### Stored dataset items
+ + + + +
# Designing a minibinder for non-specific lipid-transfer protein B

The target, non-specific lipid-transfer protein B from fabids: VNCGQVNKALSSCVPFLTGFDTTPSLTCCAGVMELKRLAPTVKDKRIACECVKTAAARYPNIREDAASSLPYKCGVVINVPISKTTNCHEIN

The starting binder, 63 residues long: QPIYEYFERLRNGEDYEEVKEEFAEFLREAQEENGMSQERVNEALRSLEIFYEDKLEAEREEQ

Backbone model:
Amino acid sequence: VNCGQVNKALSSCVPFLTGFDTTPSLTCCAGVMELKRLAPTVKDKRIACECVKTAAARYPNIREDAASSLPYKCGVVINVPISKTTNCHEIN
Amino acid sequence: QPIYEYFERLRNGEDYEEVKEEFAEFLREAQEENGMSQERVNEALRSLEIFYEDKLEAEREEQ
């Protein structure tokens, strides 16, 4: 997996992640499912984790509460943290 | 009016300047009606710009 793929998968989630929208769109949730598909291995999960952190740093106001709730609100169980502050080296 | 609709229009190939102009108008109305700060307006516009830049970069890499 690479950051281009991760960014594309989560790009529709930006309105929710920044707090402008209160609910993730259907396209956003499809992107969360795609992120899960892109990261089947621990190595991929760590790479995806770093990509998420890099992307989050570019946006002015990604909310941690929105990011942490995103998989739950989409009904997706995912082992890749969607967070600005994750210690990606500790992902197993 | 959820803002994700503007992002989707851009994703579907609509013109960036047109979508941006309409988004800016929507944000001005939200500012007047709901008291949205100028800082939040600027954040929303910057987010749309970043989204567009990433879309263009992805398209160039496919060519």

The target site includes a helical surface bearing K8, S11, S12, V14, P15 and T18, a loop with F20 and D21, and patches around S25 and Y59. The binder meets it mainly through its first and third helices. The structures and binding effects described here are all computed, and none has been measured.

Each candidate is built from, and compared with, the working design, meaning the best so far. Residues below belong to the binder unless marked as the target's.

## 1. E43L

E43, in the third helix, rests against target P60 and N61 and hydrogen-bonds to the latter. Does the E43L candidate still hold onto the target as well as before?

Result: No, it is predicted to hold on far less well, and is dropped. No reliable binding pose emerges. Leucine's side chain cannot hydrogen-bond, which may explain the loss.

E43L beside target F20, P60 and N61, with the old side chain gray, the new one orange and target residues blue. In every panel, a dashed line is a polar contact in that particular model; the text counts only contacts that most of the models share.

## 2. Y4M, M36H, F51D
+ + + + +
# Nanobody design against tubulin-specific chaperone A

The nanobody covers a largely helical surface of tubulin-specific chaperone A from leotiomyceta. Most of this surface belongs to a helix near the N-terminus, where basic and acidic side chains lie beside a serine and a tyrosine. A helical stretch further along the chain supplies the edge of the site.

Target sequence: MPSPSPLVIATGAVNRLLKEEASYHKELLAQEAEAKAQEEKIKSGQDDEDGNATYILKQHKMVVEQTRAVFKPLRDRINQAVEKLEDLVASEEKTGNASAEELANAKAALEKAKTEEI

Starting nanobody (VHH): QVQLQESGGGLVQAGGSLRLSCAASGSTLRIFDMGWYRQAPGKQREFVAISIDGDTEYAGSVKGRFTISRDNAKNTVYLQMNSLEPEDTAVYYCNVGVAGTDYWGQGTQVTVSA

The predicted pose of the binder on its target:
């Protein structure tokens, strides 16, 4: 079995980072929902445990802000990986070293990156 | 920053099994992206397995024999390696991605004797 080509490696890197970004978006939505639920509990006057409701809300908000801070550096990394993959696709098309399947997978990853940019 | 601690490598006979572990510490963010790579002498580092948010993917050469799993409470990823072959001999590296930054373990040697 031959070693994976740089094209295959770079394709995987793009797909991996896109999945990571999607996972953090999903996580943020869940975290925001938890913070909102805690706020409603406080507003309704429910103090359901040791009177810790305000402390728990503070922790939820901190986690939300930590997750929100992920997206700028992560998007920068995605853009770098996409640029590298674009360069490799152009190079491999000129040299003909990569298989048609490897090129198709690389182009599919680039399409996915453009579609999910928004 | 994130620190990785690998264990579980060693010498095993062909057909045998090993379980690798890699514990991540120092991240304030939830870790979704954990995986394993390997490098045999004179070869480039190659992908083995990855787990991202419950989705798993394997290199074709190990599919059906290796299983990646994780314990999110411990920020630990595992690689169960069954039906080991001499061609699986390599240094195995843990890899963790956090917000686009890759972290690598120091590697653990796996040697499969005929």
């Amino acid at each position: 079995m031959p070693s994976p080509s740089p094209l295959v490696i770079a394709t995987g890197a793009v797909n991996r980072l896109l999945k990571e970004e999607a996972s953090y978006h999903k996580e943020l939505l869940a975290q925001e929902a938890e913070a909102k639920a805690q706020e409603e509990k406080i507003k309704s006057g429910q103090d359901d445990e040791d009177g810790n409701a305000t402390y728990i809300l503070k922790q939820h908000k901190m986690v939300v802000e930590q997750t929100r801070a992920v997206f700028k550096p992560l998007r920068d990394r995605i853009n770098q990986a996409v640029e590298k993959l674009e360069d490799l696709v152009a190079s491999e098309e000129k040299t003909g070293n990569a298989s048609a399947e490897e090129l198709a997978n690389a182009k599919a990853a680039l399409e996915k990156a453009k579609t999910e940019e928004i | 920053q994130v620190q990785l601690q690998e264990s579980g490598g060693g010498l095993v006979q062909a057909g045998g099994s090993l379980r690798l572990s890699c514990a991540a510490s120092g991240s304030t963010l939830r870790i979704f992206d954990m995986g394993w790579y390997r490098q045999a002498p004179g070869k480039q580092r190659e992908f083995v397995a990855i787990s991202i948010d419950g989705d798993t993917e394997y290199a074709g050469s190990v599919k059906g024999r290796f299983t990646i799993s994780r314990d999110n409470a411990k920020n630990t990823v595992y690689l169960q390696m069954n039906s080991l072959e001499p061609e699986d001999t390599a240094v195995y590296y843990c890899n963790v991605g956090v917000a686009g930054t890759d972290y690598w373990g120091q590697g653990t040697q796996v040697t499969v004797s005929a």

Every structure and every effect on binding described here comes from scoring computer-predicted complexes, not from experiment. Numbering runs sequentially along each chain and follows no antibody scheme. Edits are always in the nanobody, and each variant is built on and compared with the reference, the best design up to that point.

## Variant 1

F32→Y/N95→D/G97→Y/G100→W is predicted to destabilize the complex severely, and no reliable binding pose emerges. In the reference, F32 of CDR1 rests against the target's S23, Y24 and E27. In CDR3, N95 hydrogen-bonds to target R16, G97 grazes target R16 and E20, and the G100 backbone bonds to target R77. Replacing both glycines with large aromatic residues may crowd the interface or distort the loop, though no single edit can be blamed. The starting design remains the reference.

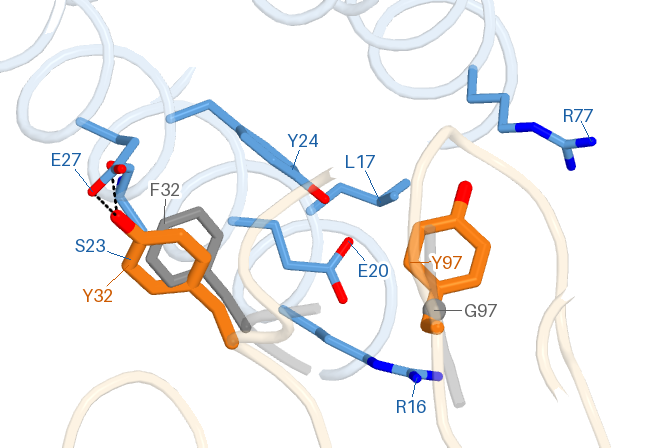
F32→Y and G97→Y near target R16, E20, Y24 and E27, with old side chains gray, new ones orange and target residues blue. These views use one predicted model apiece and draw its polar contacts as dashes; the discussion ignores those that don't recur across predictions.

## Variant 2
+ + + + +
### EXERCISE DIRECTIONS
Take exactly the lines from the one containing "# Designing a" through the one containing "The target, non-specific" in the data above, and output them with nothing added.

### REPLY
# Designing a minibinder for non-specific lipid-transfer protein B

The target, non-specific lipid-transfer protein B from fabids: VNCGQVNKALSSCVPFLTGFDTTPSLTCCAGVMELKRLAPTVKDKRIACECVKTAAARYPNIREDAASSLPYKCGVVINVPISKTTNCHEIN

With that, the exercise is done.